### [Record extracts]
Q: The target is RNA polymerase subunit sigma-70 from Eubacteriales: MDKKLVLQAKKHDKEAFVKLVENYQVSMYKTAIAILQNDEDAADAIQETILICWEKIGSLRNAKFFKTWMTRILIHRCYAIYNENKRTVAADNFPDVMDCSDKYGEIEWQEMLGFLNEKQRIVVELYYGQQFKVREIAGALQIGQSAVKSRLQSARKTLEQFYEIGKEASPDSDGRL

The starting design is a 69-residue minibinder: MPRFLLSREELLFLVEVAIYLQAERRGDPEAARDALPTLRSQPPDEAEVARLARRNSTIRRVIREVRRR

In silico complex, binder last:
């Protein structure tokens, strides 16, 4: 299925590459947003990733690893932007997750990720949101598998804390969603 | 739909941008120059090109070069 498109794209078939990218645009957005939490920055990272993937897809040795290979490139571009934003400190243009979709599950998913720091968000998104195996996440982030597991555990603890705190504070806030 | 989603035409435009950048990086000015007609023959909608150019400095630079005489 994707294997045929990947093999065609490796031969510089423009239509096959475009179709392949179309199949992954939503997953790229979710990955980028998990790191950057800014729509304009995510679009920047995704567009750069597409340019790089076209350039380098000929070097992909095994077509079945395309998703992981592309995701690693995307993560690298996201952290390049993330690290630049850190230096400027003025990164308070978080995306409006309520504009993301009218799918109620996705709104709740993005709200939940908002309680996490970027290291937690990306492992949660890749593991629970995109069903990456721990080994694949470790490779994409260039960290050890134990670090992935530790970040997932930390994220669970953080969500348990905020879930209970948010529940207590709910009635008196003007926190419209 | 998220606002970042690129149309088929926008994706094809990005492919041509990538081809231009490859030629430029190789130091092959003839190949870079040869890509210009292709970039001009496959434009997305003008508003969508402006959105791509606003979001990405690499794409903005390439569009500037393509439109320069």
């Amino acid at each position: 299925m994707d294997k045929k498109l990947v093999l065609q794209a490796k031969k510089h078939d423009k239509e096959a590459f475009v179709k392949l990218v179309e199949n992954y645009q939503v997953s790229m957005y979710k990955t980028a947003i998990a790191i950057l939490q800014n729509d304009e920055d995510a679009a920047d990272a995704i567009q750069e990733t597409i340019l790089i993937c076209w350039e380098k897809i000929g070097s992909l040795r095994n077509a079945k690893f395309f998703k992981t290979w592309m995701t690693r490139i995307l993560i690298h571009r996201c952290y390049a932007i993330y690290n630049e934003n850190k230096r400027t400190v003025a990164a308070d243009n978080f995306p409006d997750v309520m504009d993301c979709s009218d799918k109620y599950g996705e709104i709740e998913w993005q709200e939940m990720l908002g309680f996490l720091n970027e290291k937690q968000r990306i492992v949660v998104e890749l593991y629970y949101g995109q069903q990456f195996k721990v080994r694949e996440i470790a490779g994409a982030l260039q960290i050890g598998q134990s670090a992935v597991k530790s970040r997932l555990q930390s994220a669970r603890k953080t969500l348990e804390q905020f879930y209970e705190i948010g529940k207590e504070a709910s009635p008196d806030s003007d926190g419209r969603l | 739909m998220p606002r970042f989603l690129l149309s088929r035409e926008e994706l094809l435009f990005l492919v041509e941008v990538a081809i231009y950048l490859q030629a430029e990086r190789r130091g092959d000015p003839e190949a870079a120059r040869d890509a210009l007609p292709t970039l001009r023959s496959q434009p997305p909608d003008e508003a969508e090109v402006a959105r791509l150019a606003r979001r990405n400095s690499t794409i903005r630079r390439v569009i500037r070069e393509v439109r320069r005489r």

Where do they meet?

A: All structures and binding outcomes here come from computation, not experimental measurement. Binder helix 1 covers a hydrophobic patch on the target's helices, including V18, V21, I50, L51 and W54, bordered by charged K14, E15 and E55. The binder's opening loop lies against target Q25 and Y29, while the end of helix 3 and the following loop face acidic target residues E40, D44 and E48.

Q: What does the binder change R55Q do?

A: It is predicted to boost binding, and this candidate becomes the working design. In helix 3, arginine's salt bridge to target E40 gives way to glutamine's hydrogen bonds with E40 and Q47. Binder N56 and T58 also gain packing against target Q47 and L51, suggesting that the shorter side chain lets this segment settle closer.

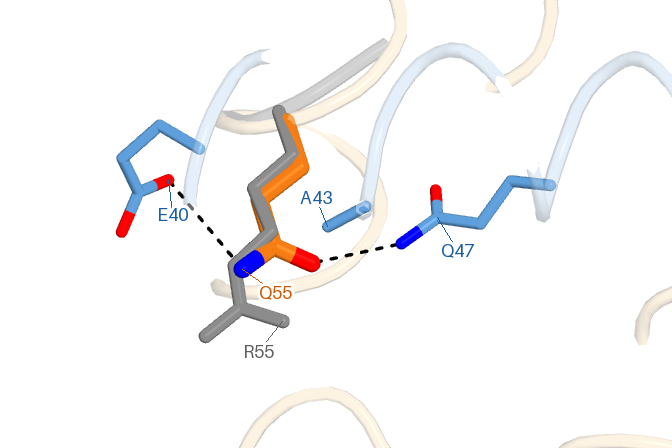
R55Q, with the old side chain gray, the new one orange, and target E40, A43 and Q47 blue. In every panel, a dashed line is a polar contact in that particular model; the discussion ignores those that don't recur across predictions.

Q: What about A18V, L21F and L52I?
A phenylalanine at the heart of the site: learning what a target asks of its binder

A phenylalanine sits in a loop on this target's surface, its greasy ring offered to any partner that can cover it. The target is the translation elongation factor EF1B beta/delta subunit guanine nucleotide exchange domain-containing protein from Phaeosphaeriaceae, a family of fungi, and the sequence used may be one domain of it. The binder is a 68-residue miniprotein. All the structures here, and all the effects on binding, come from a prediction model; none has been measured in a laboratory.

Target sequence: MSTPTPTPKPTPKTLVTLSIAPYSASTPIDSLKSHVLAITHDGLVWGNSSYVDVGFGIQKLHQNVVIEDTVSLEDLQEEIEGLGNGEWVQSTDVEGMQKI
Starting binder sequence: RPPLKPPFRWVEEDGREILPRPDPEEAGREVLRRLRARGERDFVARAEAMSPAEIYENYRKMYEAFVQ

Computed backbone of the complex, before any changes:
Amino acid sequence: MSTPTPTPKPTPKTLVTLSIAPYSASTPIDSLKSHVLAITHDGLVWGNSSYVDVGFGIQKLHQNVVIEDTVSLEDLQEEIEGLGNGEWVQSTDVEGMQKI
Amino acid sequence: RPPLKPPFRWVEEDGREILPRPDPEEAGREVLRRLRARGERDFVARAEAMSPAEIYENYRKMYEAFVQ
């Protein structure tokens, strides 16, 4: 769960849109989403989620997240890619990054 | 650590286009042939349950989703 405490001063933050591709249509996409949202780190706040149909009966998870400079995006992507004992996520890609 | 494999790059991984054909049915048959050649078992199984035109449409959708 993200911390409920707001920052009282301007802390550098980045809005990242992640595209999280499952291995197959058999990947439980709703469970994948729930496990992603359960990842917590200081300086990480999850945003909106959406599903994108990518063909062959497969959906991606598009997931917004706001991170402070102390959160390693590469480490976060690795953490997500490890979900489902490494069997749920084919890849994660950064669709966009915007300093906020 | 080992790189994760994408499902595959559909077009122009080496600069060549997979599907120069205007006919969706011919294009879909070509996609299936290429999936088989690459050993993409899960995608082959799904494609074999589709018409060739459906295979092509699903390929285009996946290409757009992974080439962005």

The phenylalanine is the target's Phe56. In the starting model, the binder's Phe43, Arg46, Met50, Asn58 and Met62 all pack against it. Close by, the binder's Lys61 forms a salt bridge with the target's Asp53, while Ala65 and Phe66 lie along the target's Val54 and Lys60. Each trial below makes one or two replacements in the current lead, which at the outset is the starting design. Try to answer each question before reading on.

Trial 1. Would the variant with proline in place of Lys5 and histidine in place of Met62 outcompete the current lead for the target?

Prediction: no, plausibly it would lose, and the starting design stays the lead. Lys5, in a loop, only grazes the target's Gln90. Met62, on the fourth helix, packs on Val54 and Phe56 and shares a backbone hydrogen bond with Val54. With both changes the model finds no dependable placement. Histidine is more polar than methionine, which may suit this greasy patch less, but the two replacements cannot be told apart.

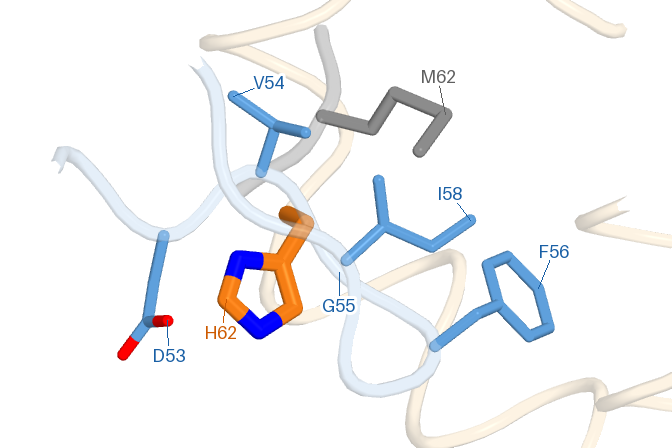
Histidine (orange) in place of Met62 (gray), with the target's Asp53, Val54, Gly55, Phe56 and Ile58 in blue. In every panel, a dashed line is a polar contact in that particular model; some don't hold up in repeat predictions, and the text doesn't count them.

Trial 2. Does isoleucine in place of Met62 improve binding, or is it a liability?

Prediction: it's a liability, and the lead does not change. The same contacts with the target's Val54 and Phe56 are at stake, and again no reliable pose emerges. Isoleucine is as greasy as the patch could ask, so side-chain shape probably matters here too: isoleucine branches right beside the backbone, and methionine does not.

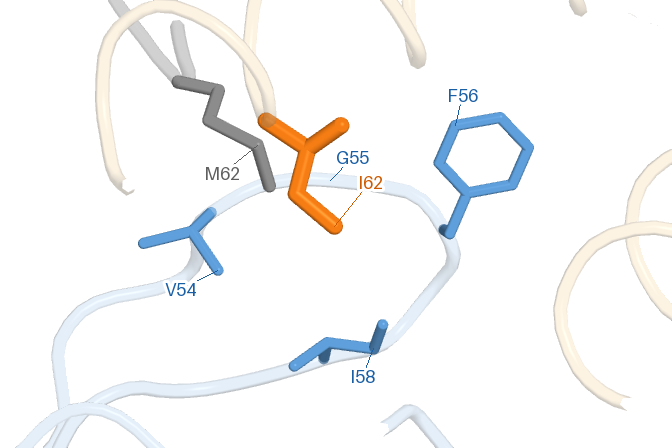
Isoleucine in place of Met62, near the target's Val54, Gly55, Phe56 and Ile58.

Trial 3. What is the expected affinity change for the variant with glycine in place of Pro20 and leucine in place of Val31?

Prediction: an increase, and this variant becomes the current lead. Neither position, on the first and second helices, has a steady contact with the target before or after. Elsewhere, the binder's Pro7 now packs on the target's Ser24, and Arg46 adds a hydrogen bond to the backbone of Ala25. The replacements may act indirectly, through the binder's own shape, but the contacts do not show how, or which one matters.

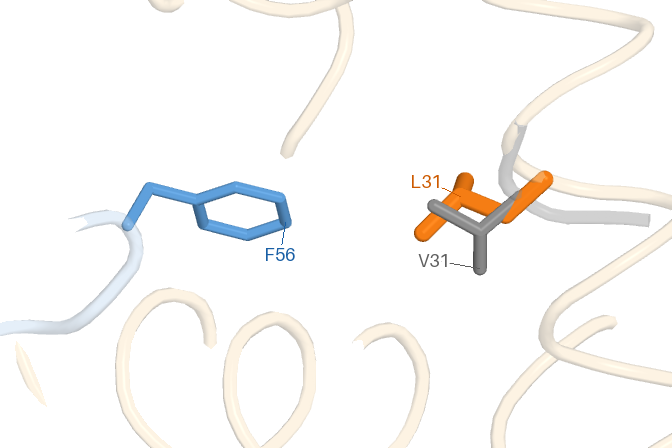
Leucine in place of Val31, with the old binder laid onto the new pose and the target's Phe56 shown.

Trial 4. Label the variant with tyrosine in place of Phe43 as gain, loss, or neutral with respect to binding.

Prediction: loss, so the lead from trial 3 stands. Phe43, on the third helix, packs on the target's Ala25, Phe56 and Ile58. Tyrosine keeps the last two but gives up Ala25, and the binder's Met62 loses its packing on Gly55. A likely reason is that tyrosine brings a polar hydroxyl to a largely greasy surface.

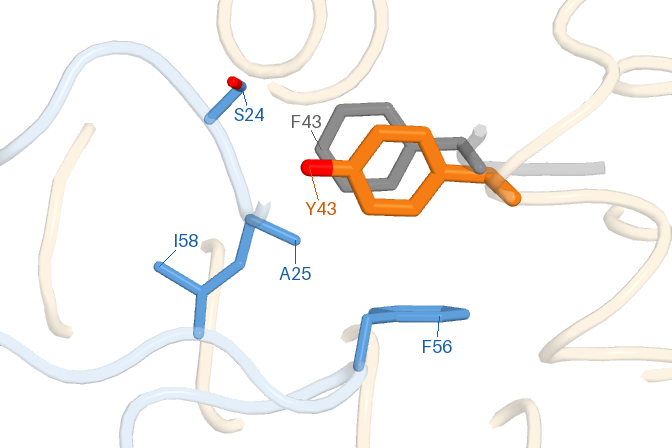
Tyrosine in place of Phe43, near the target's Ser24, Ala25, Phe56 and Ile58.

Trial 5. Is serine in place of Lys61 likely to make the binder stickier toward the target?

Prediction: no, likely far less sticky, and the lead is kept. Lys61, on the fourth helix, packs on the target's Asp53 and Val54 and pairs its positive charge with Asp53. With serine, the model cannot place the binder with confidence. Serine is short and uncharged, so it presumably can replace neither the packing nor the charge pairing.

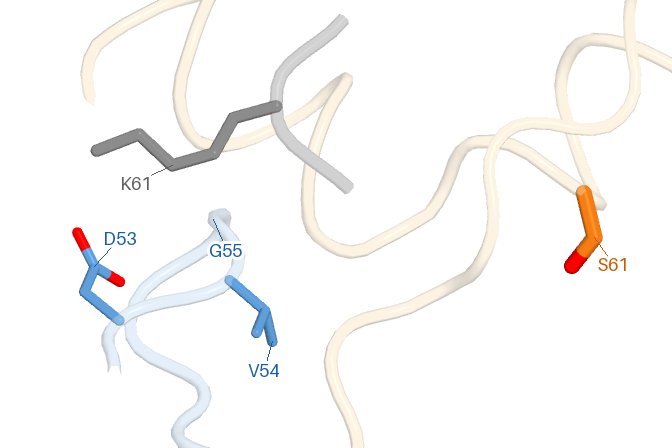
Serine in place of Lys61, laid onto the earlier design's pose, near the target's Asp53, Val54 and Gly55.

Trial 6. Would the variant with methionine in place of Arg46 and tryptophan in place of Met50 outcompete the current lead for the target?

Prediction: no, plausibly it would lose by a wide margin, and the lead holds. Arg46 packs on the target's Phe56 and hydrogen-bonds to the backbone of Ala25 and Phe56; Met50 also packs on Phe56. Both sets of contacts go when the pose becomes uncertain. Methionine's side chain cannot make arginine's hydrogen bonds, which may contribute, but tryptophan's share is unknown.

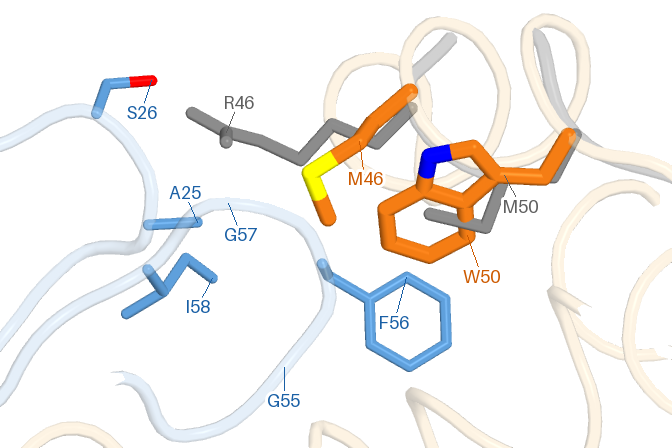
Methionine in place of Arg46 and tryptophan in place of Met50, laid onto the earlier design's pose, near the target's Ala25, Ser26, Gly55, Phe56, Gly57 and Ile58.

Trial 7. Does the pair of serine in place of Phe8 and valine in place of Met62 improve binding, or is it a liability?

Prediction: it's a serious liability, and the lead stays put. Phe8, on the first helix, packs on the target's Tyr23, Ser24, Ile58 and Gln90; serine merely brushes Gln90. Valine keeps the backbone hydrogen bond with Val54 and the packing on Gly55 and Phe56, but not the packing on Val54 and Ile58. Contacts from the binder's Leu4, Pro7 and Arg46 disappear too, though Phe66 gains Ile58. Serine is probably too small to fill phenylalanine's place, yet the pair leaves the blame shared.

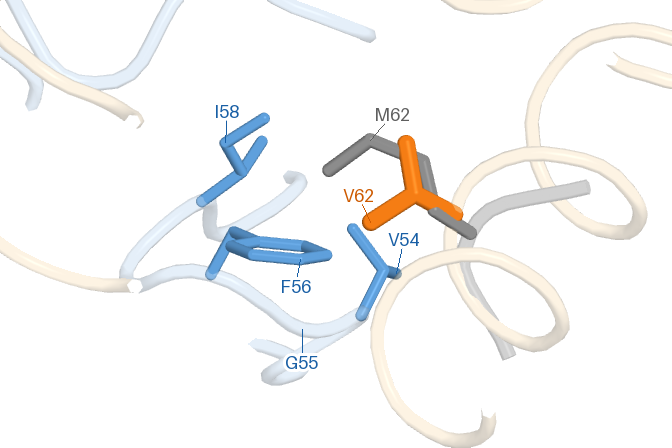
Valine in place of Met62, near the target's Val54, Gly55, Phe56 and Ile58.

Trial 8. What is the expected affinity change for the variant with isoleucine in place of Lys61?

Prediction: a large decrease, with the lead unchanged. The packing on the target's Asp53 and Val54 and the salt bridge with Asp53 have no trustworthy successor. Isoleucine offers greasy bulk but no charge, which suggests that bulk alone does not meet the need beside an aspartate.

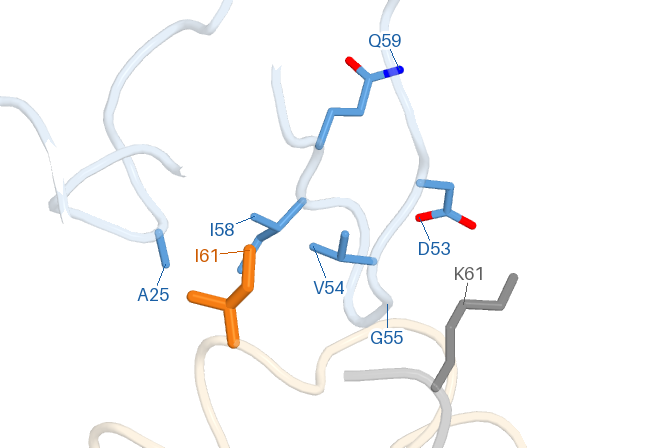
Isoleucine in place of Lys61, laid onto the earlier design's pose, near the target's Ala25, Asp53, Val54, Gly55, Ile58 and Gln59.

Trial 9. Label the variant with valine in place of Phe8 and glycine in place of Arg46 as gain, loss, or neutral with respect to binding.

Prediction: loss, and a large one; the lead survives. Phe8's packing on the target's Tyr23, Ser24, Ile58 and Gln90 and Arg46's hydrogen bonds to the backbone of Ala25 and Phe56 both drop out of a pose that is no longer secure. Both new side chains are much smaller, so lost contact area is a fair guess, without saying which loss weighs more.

### [Activity]
Your task is to copy only the lines above starting at the one containing "Gly57 and Ile58." and ending at the one containing "Trial 8. What". Copy them exactly, both ends included, and omit the pictures.

### [Written response]
Methionine in place of Arg46 and tryptophan in place of Met50, laid onto the earlier design's pose, near the target's Ala25, Ser26, Gly55, Phe56, Gly57 and Ile58.

Trial 7. Does the pair of serine in place of Phe8 and valine in place of Met62 improve binding, or is it a liability?

Prediction: it's a serious liability, and the lead stays put. Phe8, on the first helix, packs on the target's Tyr23, Ser24, Ile58 and Gln90; serine merely brushes Gln90. Valine keeps the backbone hydrogen bond with Val54 and the packing on Gly55 and Phe56, but not the packing on Val54 and Ile58. Contacts from the binder's Leu4, Pro7 and Arg46 disappear too, though Phe66 gains Ile58. Serine is probably too small to fill phenylalanine's place, yet the pair leaves the blame shared.

Valine in place of Met62, near the target's Val54, Gly55, Phe56 and Ile58.

Trial 8. What is the expected affinity change for the variant with isoleucine in place of Lys61?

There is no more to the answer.